TASK BRIEF:
The output should be the line containing "## Heavy L30F, heavy P32H, heavy I104M" and every later line of the records, exactly as written, and nothing else.

[Records from a collection]

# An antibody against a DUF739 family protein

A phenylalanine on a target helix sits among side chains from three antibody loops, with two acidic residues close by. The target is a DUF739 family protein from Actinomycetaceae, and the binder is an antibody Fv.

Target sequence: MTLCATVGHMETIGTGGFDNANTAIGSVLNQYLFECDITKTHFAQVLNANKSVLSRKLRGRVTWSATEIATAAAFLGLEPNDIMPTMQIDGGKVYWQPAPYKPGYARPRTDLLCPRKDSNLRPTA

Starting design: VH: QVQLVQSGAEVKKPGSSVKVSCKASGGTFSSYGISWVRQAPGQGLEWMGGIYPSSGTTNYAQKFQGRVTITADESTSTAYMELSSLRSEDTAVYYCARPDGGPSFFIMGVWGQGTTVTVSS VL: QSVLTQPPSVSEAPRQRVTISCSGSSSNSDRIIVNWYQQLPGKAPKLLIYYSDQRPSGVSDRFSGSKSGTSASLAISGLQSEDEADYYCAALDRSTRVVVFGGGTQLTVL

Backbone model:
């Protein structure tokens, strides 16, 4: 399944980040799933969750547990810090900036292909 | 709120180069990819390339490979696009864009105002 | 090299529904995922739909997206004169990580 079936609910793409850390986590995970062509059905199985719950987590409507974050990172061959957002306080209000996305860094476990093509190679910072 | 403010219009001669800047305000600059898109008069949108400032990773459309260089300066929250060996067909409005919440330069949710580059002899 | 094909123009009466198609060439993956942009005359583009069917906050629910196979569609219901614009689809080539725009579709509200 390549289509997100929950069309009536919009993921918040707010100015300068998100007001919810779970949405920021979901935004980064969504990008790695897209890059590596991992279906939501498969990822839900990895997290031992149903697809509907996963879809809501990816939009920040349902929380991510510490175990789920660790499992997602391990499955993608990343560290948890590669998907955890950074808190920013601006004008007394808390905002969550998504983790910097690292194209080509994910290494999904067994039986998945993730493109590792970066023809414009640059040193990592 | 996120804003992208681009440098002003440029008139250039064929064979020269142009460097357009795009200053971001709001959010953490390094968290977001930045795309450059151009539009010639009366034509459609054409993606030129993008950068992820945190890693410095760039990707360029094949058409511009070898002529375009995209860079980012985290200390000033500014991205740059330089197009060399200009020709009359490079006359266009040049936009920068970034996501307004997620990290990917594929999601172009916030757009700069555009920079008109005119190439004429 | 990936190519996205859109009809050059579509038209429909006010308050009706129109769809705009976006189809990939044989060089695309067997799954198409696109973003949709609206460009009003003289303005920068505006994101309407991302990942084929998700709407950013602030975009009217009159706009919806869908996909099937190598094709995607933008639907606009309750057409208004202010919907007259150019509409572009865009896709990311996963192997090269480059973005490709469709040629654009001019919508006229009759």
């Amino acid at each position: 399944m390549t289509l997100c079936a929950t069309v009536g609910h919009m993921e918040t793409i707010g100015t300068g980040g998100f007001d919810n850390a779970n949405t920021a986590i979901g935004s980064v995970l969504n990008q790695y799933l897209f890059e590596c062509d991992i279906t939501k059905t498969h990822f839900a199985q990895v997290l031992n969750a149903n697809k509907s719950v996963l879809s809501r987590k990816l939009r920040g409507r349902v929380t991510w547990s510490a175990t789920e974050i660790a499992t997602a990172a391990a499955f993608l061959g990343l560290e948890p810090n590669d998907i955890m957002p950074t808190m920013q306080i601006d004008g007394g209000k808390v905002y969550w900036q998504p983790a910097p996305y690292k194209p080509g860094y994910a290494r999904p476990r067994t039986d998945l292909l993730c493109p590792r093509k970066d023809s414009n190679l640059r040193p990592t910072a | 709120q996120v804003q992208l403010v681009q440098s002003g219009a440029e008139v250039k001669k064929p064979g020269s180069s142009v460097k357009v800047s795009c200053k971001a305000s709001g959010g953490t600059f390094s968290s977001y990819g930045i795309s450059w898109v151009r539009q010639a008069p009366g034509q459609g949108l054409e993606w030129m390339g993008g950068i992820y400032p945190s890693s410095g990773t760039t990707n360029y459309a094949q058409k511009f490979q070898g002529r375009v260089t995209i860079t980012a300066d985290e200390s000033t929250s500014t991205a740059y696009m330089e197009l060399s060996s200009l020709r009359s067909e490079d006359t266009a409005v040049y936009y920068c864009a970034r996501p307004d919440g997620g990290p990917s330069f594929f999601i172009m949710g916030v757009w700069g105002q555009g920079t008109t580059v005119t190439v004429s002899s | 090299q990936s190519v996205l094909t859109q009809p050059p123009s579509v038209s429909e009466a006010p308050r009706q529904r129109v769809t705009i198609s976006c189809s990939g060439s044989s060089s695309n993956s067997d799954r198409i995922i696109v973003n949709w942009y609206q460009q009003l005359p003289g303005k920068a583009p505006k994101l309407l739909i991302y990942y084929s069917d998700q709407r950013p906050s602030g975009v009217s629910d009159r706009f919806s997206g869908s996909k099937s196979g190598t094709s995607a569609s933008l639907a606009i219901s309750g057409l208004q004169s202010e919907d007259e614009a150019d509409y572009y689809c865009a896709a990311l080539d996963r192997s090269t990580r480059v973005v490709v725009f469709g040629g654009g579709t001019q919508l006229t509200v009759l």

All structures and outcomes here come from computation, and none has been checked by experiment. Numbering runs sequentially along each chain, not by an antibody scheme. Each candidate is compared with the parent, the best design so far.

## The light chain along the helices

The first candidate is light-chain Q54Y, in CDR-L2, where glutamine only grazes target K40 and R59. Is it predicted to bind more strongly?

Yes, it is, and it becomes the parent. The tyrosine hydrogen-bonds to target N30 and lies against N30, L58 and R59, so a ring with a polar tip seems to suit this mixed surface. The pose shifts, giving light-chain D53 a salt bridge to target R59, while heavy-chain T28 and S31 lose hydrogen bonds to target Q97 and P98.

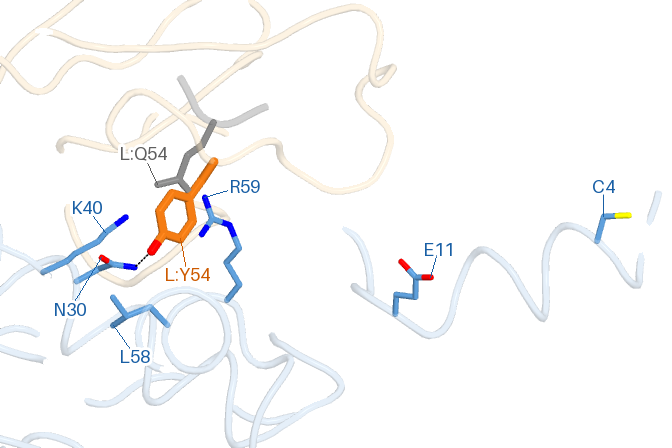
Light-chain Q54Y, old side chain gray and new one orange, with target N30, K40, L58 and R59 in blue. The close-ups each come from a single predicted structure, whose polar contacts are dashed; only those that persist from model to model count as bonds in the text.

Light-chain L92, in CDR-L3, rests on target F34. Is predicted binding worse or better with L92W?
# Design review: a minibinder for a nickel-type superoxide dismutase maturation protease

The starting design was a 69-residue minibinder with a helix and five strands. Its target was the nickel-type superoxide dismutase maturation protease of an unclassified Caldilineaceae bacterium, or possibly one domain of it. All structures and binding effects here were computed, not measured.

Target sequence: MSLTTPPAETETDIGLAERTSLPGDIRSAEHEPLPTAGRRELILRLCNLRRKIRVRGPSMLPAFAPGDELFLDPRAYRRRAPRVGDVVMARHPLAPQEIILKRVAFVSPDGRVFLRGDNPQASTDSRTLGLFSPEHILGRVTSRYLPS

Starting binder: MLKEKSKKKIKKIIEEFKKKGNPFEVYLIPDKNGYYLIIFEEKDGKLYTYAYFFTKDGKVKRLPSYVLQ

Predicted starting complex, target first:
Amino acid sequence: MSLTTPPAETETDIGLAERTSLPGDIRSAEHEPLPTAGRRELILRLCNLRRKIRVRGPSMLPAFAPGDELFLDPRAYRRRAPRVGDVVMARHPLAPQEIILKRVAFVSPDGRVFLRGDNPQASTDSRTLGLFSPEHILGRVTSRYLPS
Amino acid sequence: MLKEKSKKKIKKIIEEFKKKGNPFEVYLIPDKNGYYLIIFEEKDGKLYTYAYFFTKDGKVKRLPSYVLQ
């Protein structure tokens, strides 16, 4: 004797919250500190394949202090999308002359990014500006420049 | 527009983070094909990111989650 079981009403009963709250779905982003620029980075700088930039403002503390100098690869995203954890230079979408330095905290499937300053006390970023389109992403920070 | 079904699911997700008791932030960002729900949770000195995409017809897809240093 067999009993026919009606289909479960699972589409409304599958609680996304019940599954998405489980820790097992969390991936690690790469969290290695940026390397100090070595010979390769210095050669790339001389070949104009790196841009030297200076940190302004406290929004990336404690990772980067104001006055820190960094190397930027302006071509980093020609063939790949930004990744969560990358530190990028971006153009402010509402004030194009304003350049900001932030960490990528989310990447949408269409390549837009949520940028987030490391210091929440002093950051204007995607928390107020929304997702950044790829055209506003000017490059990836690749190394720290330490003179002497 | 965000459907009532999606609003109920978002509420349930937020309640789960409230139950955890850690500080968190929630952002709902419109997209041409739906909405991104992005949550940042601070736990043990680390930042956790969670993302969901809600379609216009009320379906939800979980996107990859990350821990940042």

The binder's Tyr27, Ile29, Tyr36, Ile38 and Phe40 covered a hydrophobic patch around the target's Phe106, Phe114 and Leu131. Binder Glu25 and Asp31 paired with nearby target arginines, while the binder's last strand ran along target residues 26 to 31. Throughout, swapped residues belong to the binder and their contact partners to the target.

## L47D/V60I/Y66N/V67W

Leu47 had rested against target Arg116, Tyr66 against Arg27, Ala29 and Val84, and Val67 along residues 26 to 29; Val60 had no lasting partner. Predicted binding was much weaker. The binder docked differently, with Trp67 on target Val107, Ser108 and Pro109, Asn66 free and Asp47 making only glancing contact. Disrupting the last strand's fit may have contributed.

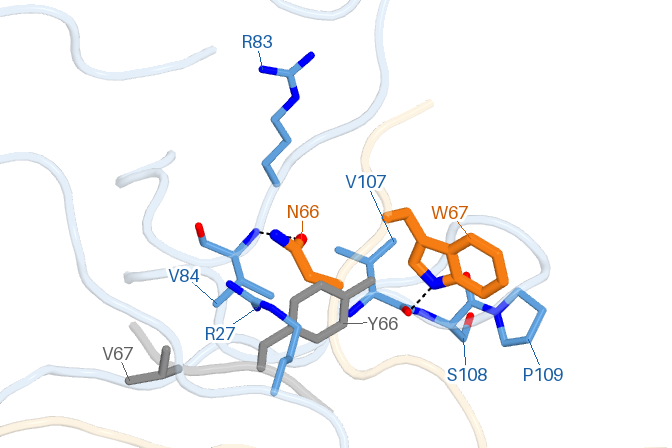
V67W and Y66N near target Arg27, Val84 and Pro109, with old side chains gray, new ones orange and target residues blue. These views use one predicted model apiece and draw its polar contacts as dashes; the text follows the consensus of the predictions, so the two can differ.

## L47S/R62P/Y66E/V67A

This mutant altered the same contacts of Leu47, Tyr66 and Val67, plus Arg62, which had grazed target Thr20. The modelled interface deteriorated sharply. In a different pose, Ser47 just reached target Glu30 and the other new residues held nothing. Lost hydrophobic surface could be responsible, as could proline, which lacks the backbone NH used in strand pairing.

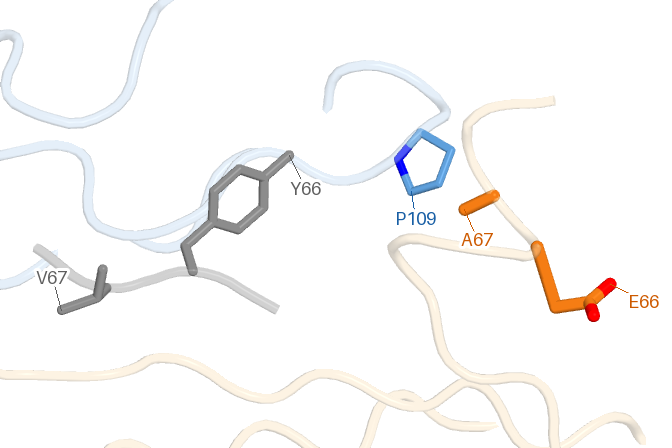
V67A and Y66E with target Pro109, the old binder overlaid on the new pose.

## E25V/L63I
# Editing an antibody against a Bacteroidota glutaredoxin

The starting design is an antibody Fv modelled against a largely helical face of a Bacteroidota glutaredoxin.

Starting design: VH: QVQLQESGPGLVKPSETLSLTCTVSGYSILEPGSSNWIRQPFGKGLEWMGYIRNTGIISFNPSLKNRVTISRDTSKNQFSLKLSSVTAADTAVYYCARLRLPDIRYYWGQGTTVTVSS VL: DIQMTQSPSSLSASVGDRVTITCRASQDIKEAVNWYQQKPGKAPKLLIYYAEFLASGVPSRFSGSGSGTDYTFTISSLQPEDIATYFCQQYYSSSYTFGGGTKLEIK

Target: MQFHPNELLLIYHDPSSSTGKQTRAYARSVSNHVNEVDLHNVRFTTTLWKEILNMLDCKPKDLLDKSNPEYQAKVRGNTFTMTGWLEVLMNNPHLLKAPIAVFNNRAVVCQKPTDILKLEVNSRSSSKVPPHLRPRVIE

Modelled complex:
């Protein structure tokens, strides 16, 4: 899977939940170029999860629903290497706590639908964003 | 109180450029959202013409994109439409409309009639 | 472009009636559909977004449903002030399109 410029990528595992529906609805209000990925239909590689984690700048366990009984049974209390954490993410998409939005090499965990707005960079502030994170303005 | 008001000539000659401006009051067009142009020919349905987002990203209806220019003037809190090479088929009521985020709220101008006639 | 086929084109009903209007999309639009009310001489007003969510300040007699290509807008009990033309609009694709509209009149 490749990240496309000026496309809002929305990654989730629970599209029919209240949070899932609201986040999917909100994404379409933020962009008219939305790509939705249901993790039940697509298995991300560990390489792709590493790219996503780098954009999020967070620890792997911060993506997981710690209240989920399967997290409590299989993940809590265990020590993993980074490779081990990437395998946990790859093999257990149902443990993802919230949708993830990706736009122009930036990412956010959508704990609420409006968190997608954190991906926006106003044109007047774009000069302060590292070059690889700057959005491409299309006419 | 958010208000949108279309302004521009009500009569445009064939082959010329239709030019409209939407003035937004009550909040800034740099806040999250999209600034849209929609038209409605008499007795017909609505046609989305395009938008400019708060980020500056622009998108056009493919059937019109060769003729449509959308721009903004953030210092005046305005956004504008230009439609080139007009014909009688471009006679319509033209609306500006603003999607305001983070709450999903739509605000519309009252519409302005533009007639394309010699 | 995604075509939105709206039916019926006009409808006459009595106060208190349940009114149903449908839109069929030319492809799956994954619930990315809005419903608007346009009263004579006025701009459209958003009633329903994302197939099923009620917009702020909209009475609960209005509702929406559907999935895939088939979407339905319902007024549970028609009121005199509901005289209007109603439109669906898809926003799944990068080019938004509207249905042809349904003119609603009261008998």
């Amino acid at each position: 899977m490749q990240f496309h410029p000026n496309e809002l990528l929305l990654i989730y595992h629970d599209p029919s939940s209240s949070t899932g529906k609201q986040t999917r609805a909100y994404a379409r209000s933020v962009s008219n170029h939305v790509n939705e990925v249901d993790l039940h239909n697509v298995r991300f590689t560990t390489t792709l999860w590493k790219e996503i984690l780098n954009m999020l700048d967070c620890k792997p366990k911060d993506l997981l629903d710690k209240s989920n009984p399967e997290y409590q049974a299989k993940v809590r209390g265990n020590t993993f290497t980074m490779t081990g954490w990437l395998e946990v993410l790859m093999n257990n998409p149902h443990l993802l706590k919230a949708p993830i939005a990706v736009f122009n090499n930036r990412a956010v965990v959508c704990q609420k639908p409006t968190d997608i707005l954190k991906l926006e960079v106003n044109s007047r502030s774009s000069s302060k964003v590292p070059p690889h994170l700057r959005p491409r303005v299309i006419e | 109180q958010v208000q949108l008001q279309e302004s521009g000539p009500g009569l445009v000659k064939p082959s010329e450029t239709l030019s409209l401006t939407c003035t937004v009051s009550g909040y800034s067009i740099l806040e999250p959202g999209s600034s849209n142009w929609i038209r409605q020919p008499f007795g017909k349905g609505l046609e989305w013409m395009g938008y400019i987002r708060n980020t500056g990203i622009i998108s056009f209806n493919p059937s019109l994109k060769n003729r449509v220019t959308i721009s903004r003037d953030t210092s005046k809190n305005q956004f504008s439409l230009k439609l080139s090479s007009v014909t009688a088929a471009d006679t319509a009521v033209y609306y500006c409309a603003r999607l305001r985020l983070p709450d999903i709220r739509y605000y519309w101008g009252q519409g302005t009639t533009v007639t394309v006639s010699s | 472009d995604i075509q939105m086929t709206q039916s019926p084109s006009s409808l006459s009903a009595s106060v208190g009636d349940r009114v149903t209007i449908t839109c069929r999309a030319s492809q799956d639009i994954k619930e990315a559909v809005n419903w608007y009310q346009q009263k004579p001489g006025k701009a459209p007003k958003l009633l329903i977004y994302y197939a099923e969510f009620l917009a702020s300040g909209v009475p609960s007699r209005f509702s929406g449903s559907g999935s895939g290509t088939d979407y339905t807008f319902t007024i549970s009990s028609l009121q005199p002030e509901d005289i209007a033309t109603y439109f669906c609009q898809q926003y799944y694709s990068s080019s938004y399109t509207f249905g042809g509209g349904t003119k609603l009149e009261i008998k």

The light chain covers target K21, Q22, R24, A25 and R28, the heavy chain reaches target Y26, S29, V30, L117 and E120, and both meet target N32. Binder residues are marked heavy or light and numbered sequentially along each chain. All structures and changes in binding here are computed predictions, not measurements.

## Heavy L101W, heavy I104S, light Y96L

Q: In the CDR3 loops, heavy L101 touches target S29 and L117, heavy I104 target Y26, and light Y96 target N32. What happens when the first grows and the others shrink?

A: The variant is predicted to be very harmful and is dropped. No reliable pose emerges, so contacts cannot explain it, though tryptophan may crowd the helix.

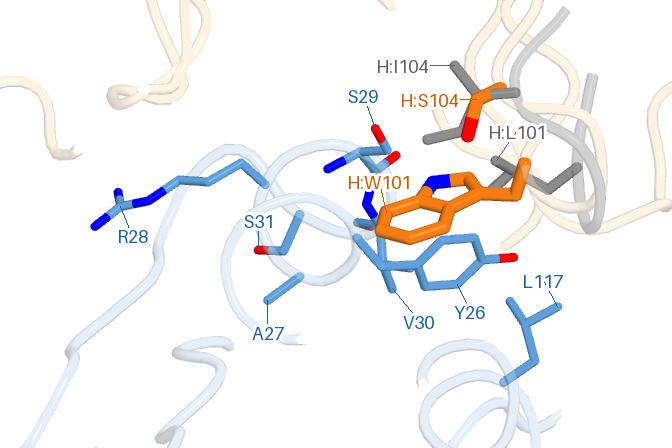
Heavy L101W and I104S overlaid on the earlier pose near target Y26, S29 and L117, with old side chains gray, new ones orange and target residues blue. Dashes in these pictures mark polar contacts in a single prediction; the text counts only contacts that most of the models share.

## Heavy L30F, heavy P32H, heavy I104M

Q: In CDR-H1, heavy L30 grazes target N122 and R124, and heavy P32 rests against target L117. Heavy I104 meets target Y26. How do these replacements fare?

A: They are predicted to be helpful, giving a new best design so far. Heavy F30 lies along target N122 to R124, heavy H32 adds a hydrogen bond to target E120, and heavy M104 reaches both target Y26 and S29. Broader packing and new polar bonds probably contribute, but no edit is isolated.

RESPONSE AREA:
## Heavy L30F, heavy P32H, heavy I104M

Q: In CDR-H1, heavy L30 grazes target N122 and R124, and heavy P32 rests against target L117. Heavy I104 meets target Y26. How do these replacements fare?

A: They are predicted to be helpful, giving a new best design so far. Heavy F30 lies along target N122 to R124, heavy H32 adds a hydrogen bond to target E120, and heavy M104 reaches both target Y26 and S29. Broader packing and new polar bonds probably contribute, but no edit is isolated.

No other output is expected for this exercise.